• vernacular •
Pronunciation: vêr-næ-kyu-lêr • Hear it!
Part of Speech: Noun
Meaning: 1. The colloquial or spoken language as distinguished from the written literary language. 2. A regional or professional dialect, such as the vernacular of the Pennsylvania Dutch or the vernacular of a used car salesman. 3. Style, as the architectural vernacular of Western US buildings.
Notes: Today's word is the one you want to use in referring to the ordinary spoken language as opposed to the formal written language, as the English vernacular of Long Island. The noun expressing the nature of a vernacular is vernacularity, as the vernacularity (use of vernacular) detectable in someone's writing. A word or expression that is used only in a vernacular is a vernacularism, as 'hood for neighborhoods is a Black English vernacularism.

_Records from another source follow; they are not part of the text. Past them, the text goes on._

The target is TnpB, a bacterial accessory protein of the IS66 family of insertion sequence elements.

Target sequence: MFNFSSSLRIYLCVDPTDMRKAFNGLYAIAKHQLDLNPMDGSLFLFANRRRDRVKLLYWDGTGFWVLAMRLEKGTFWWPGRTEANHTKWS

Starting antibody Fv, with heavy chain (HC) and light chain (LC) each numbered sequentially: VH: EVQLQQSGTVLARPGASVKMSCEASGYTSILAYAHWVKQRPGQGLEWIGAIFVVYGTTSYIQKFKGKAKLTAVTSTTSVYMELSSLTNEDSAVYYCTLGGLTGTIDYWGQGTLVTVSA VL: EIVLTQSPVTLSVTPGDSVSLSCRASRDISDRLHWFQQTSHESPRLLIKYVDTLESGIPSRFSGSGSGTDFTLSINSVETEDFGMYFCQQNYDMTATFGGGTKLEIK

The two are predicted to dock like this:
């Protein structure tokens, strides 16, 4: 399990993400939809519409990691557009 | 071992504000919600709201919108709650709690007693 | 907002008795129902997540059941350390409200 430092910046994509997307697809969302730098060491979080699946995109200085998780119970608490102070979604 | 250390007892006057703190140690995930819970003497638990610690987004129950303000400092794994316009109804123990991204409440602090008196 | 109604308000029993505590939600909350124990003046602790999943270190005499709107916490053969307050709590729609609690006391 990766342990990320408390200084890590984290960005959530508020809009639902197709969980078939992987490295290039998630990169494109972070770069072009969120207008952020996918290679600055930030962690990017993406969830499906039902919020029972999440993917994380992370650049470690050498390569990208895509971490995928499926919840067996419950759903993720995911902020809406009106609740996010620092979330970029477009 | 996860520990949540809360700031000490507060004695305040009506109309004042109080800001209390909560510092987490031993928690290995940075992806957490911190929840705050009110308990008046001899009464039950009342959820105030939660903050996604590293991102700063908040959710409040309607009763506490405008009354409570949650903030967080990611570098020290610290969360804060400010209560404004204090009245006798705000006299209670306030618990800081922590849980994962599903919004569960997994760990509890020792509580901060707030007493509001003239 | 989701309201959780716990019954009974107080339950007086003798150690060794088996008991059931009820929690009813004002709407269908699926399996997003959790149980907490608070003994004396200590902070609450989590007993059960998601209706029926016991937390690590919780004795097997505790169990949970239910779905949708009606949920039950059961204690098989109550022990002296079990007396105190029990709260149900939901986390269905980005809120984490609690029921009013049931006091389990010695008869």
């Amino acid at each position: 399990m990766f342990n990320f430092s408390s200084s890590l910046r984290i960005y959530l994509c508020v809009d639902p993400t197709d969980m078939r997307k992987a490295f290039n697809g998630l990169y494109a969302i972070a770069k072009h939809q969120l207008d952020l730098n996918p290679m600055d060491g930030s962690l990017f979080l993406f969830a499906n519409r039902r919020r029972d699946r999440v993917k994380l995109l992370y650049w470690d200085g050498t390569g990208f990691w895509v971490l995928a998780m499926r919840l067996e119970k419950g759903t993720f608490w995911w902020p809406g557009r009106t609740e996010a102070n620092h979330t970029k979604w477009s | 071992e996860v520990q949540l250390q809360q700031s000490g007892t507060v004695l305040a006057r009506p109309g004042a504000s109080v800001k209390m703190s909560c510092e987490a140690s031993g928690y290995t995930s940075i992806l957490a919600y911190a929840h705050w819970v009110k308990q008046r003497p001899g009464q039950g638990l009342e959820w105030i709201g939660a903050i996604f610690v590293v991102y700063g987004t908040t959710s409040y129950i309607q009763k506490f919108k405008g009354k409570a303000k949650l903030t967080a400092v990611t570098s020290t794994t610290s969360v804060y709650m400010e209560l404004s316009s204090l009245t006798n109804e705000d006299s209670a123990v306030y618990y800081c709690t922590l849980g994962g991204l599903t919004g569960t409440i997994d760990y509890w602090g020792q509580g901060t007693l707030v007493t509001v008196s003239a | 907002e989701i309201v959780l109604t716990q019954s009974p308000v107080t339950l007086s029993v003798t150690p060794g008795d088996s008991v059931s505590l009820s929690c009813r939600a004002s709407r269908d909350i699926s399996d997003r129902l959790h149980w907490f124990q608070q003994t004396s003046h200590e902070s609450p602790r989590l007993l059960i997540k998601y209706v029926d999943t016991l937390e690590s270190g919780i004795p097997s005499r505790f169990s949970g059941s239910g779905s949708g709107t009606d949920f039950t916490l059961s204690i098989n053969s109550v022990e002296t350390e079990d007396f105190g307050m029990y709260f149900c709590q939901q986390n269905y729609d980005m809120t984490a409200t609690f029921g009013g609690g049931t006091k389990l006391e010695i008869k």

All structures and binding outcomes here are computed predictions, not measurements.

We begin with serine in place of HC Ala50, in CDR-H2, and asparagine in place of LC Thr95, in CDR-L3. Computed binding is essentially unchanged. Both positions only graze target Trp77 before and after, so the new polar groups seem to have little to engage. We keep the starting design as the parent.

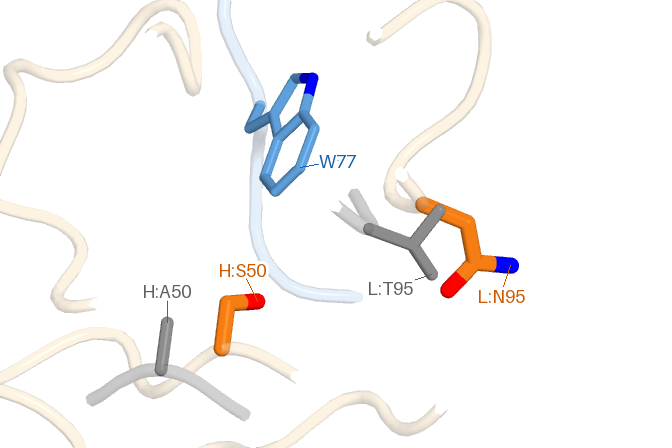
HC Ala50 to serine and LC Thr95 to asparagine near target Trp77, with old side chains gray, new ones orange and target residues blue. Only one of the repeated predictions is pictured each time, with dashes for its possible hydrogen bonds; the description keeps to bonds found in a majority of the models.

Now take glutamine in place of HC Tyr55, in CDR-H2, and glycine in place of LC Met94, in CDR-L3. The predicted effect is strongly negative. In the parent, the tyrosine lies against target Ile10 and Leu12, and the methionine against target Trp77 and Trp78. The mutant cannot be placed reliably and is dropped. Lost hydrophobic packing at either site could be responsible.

In Play: This word is, first and foremost, a somewhat more poetic synonym of dialect: "Vernon, you've been living here in Corncob Hollow so long you are beginning to pick up the vernacular." However, vernaculars also distinguish professions: "In police vernacular an arrest is a collar, so when Robin Banks said yesterday that he had a dirty collar, it was no reflection on his wife."

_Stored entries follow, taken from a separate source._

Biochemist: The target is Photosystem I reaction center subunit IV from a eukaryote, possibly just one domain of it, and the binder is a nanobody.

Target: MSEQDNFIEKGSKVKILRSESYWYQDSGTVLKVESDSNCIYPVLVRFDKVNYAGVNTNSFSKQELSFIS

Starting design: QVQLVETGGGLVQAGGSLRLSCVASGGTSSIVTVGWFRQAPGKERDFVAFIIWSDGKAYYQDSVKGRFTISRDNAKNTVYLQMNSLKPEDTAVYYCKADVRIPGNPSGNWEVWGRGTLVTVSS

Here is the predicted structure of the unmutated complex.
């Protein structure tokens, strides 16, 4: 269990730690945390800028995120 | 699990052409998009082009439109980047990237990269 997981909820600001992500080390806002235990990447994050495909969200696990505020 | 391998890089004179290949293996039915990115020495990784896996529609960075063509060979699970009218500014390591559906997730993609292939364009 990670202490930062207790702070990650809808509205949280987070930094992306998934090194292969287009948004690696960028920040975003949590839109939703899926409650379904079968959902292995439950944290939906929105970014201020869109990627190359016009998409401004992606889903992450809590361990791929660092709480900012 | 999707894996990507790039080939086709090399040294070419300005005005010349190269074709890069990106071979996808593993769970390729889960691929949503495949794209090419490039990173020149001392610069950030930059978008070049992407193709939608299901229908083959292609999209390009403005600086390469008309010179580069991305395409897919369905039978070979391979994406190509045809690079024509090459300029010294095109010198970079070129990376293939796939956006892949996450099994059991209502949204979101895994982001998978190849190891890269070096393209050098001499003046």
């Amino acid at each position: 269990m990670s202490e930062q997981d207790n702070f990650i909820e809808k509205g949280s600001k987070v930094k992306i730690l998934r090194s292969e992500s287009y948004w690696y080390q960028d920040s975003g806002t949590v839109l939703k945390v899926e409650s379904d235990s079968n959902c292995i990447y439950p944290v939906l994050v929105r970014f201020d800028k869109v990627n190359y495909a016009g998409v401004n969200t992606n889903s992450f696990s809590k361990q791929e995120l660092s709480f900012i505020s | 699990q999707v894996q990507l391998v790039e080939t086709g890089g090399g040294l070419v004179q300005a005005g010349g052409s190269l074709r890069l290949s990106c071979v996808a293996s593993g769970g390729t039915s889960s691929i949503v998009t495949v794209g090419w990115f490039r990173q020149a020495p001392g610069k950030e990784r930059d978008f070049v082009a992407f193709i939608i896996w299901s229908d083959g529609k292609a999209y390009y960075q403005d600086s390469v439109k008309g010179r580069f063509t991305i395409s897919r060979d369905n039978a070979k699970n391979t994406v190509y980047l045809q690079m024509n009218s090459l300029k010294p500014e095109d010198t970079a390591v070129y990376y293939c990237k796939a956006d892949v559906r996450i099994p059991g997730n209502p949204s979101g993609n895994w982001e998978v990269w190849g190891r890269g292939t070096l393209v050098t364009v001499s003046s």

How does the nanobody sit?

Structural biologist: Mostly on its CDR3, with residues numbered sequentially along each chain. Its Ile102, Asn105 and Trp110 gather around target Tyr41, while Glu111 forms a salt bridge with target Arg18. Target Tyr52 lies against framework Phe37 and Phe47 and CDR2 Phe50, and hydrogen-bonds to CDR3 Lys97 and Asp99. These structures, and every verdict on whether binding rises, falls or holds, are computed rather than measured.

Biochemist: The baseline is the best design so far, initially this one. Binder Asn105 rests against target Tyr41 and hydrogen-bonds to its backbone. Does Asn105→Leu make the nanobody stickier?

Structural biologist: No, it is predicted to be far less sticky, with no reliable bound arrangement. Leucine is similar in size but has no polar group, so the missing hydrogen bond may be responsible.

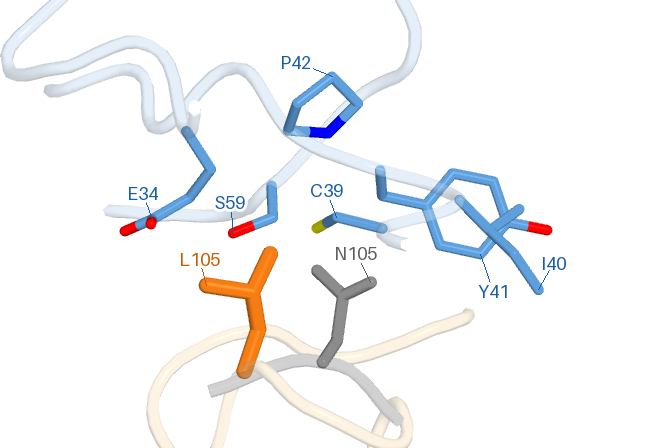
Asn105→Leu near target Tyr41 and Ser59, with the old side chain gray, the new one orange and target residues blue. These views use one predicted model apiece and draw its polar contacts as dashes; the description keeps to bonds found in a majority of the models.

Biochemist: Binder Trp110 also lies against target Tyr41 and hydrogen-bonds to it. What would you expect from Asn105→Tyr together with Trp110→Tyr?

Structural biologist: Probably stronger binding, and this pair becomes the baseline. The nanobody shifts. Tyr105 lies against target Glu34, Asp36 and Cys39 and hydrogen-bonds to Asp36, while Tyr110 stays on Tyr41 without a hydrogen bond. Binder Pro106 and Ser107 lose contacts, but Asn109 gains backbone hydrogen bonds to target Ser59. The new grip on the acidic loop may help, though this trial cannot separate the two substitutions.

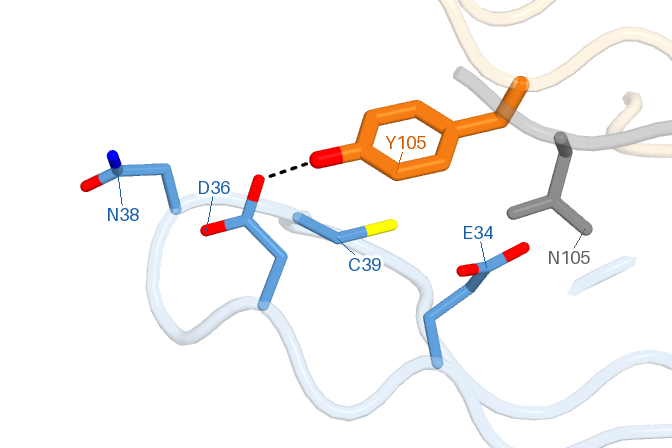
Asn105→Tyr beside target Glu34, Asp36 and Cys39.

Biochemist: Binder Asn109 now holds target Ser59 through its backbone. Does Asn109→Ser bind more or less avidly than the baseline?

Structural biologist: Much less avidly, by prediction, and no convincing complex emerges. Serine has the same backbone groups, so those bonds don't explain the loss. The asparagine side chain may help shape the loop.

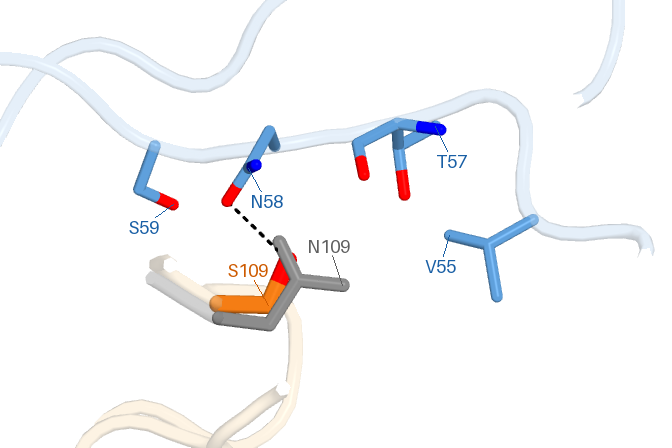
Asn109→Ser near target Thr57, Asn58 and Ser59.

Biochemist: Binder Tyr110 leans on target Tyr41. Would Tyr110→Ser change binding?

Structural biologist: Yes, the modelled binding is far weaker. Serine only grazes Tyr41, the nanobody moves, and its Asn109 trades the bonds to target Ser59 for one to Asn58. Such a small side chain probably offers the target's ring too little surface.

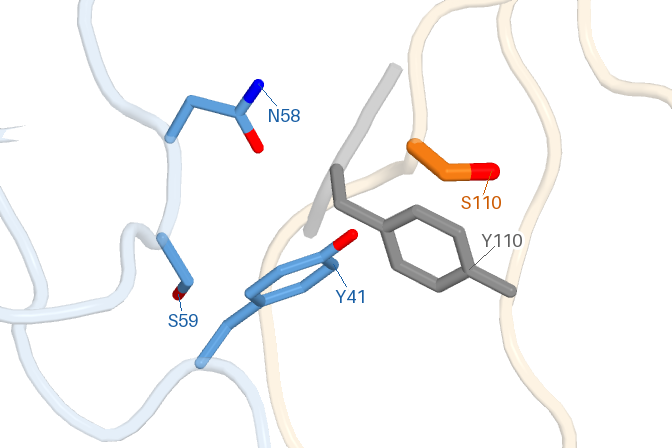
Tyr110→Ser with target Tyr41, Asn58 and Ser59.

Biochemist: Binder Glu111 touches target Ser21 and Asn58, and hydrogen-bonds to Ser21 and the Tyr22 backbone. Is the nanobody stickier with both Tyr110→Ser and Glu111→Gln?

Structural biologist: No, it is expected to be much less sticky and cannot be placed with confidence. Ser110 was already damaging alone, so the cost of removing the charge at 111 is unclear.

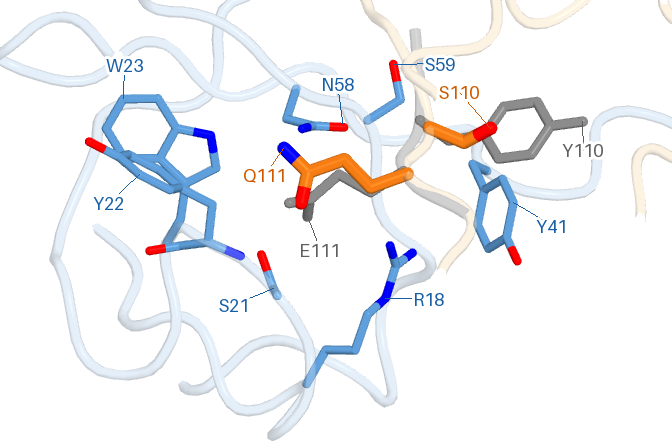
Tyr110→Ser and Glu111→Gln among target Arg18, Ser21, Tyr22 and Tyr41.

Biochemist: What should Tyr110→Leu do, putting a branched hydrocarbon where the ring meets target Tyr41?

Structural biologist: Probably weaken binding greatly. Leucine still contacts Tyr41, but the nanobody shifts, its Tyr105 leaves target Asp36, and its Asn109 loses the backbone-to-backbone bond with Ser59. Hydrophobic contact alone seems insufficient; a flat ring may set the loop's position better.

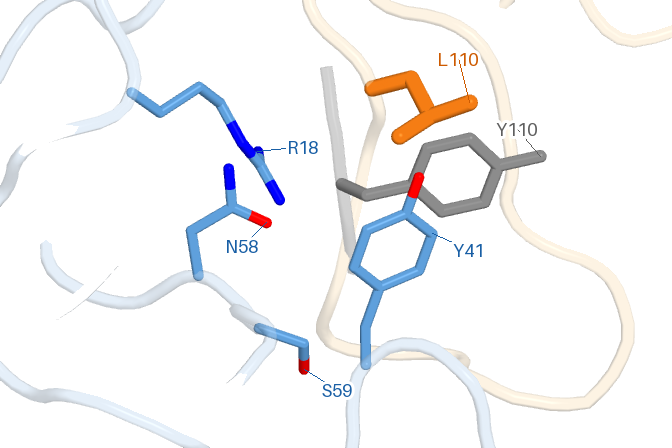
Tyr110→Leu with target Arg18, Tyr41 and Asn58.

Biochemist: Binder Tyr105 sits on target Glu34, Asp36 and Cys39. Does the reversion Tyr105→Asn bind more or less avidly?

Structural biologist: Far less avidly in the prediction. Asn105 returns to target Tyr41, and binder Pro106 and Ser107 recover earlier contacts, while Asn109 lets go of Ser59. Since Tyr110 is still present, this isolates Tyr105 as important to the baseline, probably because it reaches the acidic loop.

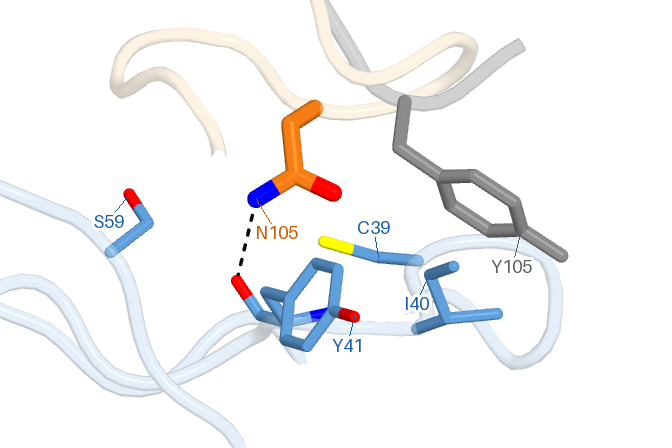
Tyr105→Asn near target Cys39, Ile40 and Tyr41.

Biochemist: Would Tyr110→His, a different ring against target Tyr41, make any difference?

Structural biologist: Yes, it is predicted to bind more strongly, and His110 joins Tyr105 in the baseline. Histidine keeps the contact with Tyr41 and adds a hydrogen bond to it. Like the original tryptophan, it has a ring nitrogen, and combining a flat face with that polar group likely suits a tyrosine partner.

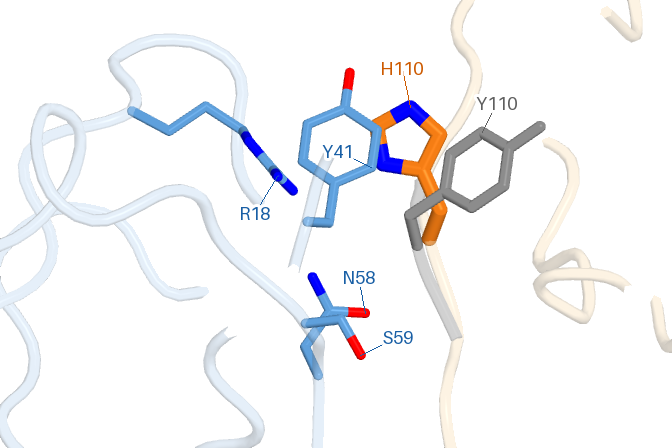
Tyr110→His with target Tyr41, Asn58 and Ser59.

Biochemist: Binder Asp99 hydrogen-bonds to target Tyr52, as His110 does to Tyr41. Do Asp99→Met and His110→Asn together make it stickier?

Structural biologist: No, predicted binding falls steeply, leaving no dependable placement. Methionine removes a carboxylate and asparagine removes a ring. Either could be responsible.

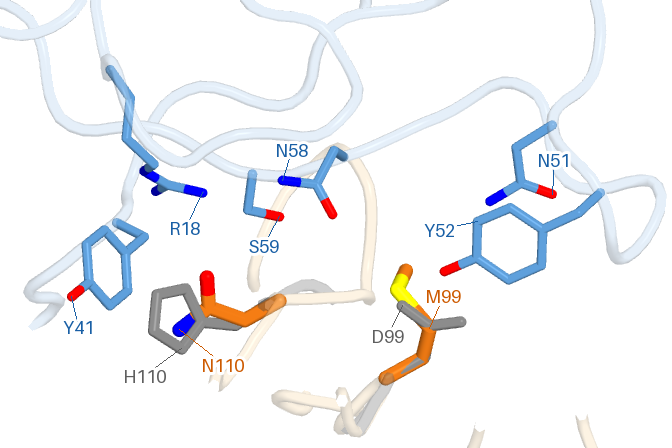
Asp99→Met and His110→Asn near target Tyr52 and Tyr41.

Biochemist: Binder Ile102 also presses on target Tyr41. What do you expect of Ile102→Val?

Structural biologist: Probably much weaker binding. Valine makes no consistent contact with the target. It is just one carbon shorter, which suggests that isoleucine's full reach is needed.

Word History: Vernacular is an English adaptation of the Latin vernaculus "indigenous, domestic, native" from verna "a native, a slave born in the master's home", a word probably borrowed from Etruscan. It doesn't seem to be related to vernal "spring", as in vernal flowers or the vernal equinox. This word is based on an older Latin word, ver "spring". Beyond this, the origin of today's Good Word lies in a cloud of mystery that makes an Indo-European source highly unlikely. (Terri Watson, who made many contributions as "Huny" in the Agora and speaks the vernacular of Georgia, suggested today's most relevant Good Word.)